WHAT NEEDS TO BE DONE
Practice item. Set the material below down again exactly, with no pictures.

INPUT RECORDS

[Start of Attachment]

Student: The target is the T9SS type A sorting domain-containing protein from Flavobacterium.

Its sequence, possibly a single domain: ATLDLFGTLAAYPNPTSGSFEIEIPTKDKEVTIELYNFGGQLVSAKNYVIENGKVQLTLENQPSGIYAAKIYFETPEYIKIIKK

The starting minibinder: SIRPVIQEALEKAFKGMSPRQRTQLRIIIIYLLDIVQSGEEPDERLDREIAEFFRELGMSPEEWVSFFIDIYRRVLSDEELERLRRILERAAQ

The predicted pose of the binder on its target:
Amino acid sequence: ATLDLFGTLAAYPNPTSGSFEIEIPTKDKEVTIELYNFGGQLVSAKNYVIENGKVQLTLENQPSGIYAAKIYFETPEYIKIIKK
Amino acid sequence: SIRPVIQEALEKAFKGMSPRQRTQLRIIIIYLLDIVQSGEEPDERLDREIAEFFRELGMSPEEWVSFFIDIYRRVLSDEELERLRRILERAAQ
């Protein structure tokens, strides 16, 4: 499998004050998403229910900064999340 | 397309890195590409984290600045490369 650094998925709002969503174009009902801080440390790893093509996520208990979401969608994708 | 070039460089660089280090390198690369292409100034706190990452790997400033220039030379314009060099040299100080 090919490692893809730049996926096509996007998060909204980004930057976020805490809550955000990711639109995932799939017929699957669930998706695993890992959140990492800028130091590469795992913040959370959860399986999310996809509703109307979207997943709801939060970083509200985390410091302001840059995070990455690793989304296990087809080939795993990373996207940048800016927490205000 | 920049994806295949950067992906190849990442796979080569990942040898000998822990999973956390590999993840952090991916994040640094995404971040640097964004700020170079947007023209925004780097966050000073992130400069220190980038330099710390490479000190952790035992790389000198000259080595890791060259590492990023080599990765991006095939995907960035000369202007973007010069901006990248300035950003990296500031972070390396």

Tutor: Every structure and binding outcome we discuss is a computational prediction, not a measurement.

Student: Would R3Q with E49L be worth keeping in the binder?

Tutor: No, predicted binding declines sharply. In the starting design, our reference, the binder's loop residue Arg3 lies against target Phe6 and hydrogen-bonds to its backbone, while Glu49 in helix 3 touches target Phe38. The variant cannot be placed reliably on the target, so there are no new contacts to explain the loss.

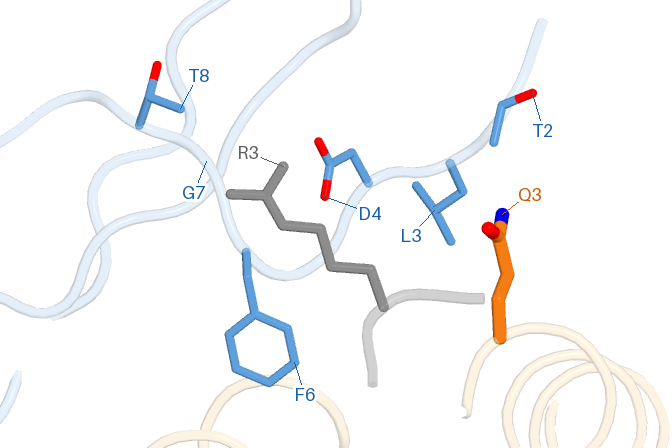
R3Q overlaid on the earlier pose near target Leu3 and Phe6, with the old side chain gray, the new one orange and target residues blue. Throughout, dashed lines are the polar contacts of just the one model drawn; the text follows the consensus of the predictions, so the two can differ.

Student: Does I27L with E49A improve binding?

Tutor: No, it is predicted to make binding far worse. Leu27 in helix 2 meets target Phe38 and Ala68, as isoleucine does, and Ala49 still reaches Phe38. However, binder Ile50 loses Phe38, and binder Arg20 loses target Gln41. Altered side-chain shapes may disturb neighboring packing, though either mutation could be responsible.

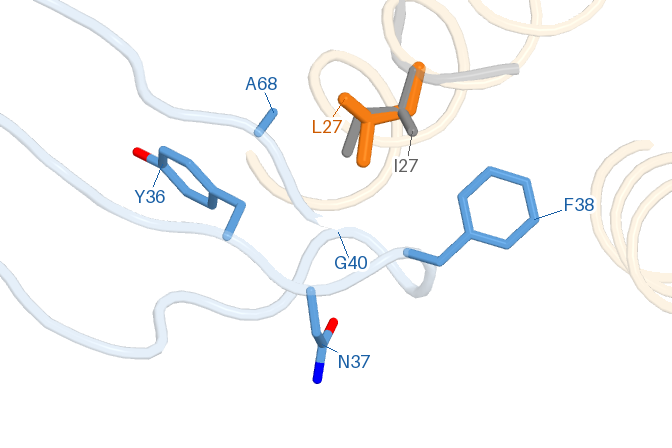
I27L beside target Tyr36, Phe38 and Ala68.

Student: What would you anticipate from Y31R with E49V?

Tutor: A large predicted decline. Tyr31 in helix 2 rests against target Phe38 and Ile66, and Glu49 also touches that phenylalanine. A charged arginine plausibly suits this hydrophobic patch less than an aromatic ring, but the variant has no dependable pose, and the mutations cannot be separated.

[End of Attachment]

EXERCISE RESULT
Student: The target is the T9SS type A sorting domain-containing protein from Flavobacterium.

Its sequence, possibly a single domain: ATLDLFGTLAAYPNPTSGSFEIEIPTKDKEVTIELYNFGGQLVSAKNYVIENGKVQLTLENQPSGIYAAKIYFETPEYIKIIKK

The starting minibinder: SIRPVIQEALEKAFKGMSPRQRTQLRIIIIYLLDIVQSGEEPDERLDREIAEFFRELGMSPEEWVSFFIDIYRRVLSDEELERLRRILERAAQ

The predicted pose of the binder on its target:
Amino acid sequence: ATLDLFGTLAAYPNPTSGSFEIEIPTKDKEVTIELYNFGGQLVSAKNYVIENGKVQLTLENQPSGIYAAKIYFETPEYIKIIKK
Amino acid sequence: SIRPVIQEALEKAFKGMSPRQRTQLRIIIIYLLDIVQSGEEPDERLDREIAEFFRELGMSPEEWVSFFIDIYRRVLSDEELERLRRILERAAQ
């Protein structure tokens, strides 16, 4: 499998004050998403229910900064999340 | 397309890195590409984290600045490369 650094998925709002969503174009009902801080440390790893093509996520208990979401969608994708 | 070039460089660089280090390198690369292409100034706190990452790997400033220039030379314009060099040299100080 090919490692893809730049996926096509996007998060909204980004930057976020805490809550955000990711639109995932799939017929699957669930998706695993890992959140990492800028130091590469795992913040959370959860399986999310996809509703109307979207997943709801939060970083509200985390410091302001840059995070990455690793989304296990087809080939795993990373996207940048800016927490205000 | 920049994806295949950067992906190849990442796979080569990942040898000998822990999973956390590999993840952090991916994040640094995404971040640097964004700020170079947007023209925004780097966050000073992130400069220190980038330099710390490479000190952790035992790389000198000259080595890791060259590492990023080599990765991006095939995907960035000369202007973007010069901006990248300035950003990296500031972070390396």

Tutor: Every structure and binding outcome we discuss is a computational prediction, not a measurement.

Student: Would R3Q with E49L be worth keeping in the binder?

Tutor: No, predicted binding declines sharply. In the starting design, our reference, the binder's loop residue Arg3 lies against target Phe6 and hydrogen-bonds to its backbone, while Glu49 in helix 3 touches target Phe38. The variant cannot be placed reliably on the target, so there are no new contacts to explain the loss.

R3Q overlaid on the earlier pose near target Leu3 and Phe6, with the old side chain gray, the new one orange and target residues blue. Throughout, dashed lines are the polar contacts of just the one model drawn; the text follows the consensus of the predictions, so the two can differ.

Student: Does I27L with E49A improve binding?

Tutor: No, it is predicted to make binding far worse. Leu27 in helix 2 meets target Phe38 and Ala68, as isoleucine does, and Ala49 still reaches Phe38. However, binder Ile50 loses Phe38, and binder Arg20 loses target Gln41. Altered side-chain shapes may disturb neighboring packing, though either mutation could be responsible.

I27L beside target Tyr36, Phe38 and Ala68.

Student: What would you anticipate from Y31R with E49V?

Tutor: A large predicted decline. Tyr31 in helix 2 rests against target Phe38 and Ile66, and Glu49 also touches that phenylalanine. A charged arginine plausibly suits this hydrophobic patch less than an aromatic ring, but the variant has no dependable pose, and the mutations cannot be separated.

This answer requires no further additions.